Aim of the exercise: Using the material below, work out how many lines contain the word "MSEEEREDAILRVEIPFPRGGIITVIVDKDGNIIVEEEGINPKKEVEVEASGDSIVVTLRRRRERRR". Reply with the number and nothing more.

Dataset extract:
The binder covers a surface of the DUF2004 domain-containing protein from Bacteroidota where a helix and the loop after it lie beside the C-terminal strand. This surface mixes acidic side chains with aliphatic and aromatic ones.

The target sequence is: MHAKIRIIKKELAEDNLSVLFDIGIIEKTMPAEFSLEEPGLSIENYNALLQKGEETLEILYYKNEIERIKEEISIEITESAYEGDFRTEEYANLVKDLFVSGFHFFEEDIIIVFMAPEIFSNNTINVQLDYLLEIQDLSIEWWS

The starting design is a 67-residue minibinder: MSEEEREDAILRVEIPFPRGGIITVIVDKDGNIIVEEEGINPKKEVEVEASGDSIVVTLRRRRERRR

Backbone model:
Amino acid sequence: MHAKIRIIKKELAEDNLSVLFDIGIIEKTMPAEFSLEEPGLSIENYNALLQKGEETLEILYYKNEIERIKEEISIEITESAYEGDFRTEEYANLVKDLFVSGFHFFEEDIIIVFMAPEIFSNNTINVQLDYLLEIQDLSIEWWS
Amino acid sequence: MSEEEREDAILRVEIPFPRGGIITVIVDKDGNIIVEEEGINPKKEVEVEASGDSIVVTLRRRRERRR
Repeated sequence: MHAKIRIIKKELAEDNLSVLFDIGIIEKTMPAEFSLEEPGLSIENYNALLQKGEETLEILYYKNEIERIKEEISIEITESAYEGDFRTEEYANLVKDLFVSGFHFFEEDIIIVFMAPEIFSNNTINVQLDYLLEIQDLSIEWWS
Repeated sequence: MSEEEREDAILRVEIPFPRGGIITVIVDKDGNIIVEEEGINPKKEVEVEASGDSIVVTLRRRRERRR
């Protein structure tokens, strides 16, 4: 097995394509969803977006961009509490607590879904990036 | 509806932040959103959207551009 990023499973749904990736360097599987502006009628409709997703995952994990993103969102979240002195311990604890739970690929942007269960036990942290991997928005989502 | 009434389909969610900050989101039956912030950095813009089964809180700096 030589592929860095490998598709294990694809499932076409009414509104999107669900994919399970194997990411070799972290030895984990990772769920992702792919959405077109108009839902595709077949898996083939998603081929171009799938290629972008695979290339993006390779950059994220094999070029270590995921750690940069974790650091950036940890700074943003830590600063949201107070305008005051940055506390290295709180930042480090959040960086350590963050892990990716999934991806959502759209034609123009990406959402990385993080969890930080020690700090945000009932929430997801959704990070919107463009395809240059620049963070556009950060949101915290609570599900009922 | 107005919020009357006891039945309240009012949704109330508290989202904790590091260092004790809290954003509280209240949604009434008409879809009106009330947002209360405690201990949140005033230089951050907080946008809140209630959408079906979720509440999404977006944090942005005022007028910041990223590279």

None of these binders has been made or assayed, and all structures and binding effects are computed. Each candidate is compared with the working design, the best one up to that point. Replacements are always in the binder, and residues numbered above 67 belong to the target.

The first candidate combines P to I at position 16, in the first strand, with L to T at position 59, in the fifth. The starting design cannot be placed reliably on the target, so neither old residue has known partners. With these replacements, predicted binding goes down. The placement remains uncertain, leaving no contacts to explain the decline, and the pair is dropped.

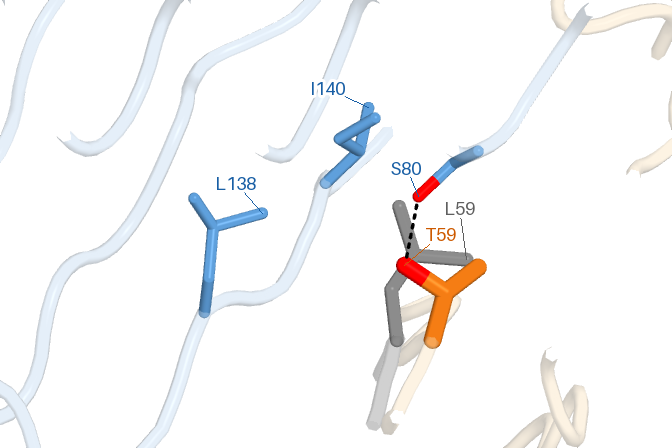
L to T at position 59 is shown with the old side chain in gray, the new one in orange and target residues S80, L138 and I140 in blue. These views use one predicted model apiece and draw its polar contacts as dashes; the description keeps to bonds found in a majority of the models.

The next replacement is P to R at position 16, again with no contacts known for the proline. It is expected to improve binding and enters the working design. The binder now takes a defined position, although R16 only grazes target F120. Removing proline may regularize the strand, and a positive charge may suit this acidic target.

Result for this exercise: 3